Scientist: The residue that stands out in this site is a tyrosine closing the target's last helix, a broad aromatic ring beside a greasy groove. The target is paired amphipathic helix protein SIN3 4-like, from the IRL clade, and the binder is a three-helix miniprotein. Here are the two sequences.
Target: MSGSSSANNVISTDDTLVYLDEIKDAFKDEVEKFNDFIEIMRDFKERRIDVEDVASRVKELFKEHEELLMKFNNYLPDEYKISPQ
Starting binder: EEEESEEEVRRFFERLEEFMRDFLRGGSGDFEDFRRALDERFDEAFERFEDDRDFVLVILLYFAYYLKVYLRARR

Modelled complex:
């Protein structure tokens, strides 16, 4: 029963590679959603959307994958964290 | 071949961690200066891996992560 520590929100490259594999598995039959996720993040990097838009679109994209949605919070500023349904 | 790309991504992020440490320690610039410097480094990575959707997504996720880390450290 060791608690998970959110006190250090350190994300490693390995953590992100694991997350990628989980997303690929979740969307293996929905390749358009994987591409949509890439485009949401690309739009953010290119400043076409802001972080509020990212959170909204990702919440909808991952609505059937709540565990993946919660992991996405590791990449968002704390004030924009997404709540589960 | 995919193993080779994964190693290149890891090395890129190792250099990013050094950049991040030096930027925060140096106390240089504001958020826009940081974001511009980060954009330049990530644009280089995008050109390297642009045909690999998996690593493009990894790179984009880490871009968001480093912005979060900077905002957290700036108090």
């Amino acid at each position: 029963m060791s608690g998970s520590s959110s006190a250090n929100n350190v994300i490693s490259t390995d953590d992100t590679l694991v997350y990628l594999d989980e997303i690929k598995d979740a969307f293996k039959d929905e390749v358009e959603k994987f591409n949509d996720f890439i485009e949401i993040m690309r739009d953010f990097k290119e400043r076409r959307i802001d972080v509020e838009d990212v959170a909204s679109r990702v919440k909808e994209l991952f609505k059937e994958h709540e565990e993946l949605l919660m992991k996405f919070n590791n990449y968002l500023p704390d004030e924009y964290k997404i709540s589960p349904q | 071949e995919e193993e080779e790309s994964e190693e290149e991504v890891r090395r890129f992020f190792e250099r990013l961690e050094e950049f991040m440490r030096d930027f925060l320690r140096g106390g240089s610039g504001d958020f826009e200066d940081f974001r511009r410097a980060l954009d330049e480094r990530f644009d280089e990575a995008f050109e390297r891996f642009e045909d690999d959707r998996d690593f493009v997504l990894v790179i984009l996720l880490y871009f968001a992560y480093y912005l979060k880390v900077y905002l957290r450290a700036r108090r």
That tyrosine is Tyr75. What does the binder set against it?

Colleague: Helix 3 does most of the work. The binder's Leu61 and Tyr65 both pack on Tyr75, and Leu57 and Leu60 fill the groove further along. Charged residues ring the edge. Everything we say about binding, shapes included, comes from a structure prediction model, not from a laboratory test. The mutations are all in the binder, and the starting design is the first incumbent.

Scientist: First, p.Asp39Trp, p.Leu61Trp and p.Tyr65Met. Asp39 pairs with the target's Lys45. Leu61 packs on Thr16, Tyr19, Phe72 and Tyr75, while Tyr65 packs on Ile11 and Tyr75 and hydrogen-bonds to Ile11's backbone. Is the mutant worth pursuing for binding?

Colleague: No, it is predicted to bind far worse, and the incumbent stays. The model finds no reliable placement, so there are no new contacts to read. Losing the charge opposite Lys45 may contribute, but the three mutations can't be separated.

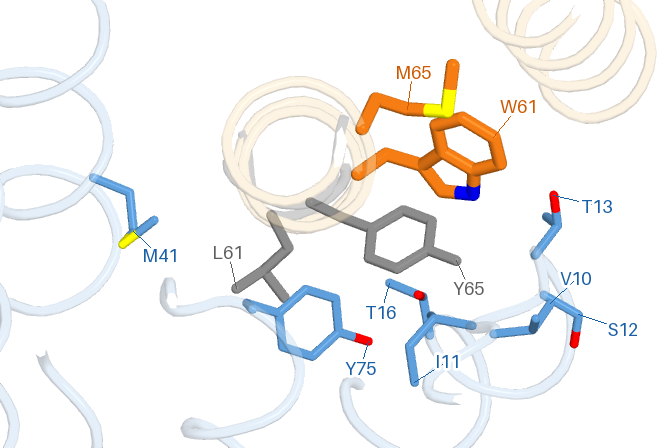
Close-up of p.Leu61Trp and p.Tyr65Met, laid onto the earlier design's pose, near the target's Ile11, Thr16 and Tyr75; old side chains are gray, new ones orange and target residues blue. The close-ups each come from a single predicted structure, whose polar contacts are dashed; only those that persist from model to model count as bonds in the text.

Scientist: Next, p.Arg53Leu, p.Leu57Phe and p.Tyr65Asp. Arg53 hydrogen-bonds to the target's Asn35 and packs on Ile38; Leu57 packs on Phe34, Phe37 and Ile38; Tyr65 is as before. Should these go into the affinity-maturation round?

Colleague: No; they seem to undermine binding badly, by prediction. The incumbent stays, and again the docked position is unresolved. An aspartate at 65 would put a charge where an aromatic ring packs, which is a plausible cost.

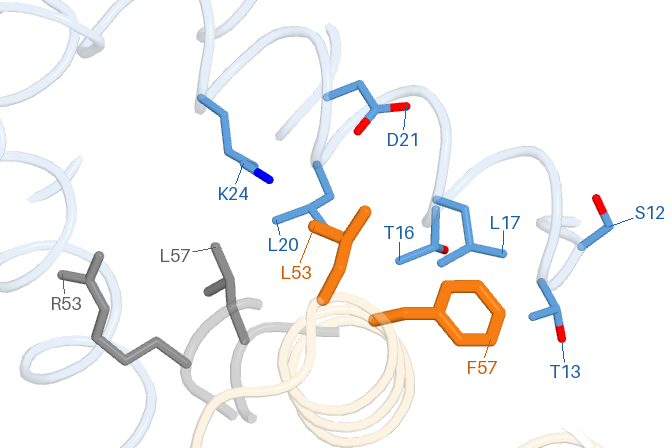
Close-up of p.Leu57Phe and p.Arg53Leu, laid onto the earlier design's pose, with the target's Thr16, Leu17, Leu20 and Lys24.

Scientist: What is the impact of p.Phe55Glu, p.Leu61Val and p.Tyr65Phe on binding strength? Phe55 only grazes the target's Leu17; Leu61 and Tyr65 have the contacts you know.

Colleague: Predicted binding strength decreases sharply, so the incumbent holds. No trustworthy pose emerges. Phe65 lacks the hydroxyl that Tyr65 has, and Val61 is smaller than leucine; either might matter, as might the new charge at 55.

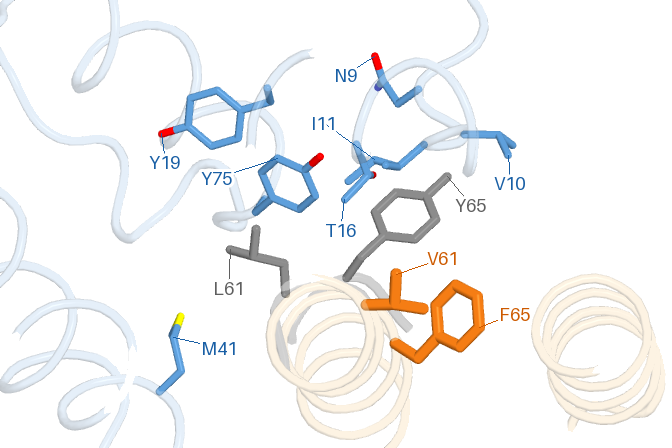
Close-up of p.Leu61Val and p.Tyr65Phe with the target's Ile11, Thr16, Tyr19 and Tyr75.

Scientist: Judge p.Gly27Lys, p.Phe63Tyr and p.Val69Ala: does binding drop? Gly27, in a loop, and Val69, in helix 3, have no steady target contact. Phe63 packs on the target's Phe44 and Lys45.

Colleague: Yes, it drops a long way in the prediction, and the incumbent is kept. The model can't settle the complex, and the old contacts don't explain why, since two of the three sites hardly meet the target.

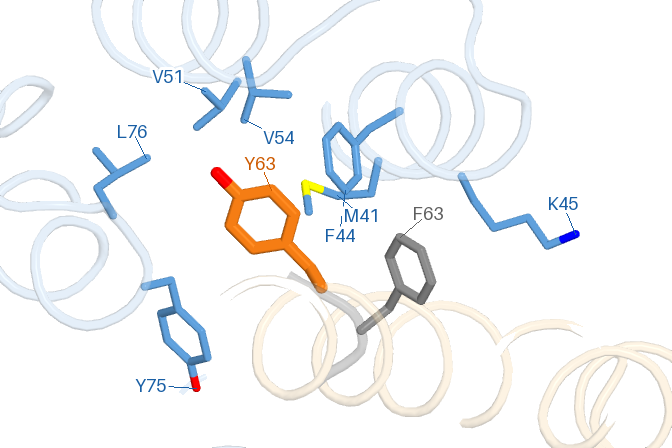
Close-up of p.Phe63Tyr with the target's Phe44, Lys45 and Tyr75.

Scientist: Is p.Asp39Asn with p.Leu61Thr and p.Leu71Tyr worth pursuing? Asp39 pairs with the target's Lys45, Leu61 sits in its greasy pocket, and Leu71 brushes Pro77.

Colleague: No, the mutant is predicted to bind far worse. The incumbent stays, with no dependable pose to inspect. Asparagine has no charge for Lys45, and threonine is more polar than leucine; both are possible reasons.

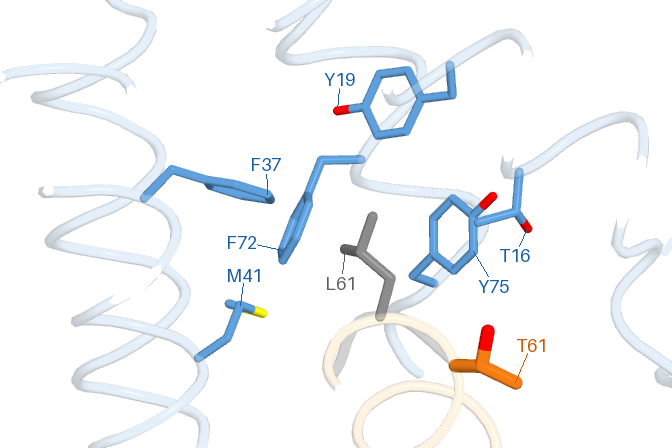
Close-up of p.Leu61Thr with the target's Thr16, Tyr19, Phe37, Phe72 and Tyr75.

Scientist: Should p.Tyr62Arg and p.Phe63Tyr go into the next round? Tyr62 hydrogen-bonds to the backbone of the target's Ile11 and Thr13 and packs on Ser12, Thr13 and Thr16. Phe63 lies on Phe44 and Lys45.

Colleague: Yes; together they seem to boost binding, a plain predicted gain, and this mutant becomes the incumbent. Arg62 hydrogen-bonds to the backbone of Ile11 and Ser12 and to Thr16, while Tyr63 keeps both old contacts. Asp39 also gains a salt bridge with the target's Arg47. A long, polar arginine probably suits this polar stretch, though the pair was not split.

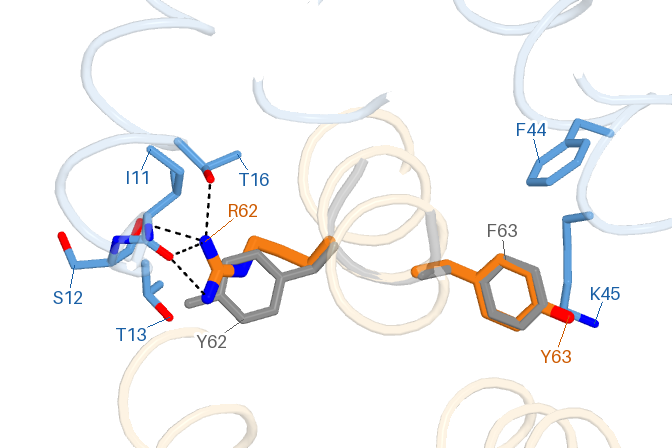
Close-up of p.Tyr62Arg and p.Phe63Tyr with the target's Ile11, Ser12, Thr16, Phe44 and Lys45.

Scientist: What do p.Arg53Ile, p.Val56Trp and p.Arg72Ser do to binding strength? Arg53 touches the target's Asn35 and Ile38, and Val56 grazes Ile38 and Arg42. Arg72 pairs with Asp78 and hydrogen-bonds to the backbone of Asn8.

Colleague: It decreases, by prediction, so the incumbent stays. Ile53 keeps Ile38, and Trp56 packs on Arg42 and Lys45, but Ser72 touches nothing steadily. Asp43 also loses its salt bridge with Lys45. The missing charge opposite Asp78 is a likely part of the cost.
#####
**TASK:** All lines in the listing above with the string "worse" should be returned.

**EXERCISE RESULT:**
Colleague: No, it is predicted to bind far worse, and the incumbent stays. The model finds no reliable placement, so there are no new contacts to read. Losing the charge opposite Lys45 may contribute, but the three mutations can't be separated.
Colleague: No, the mutant is predicted to bind far worse. The incumbent stays, with no dependable pose to inspect. Asparagine has no charge for Lys45, and threonine is more polar than leucine; both are possible reasons.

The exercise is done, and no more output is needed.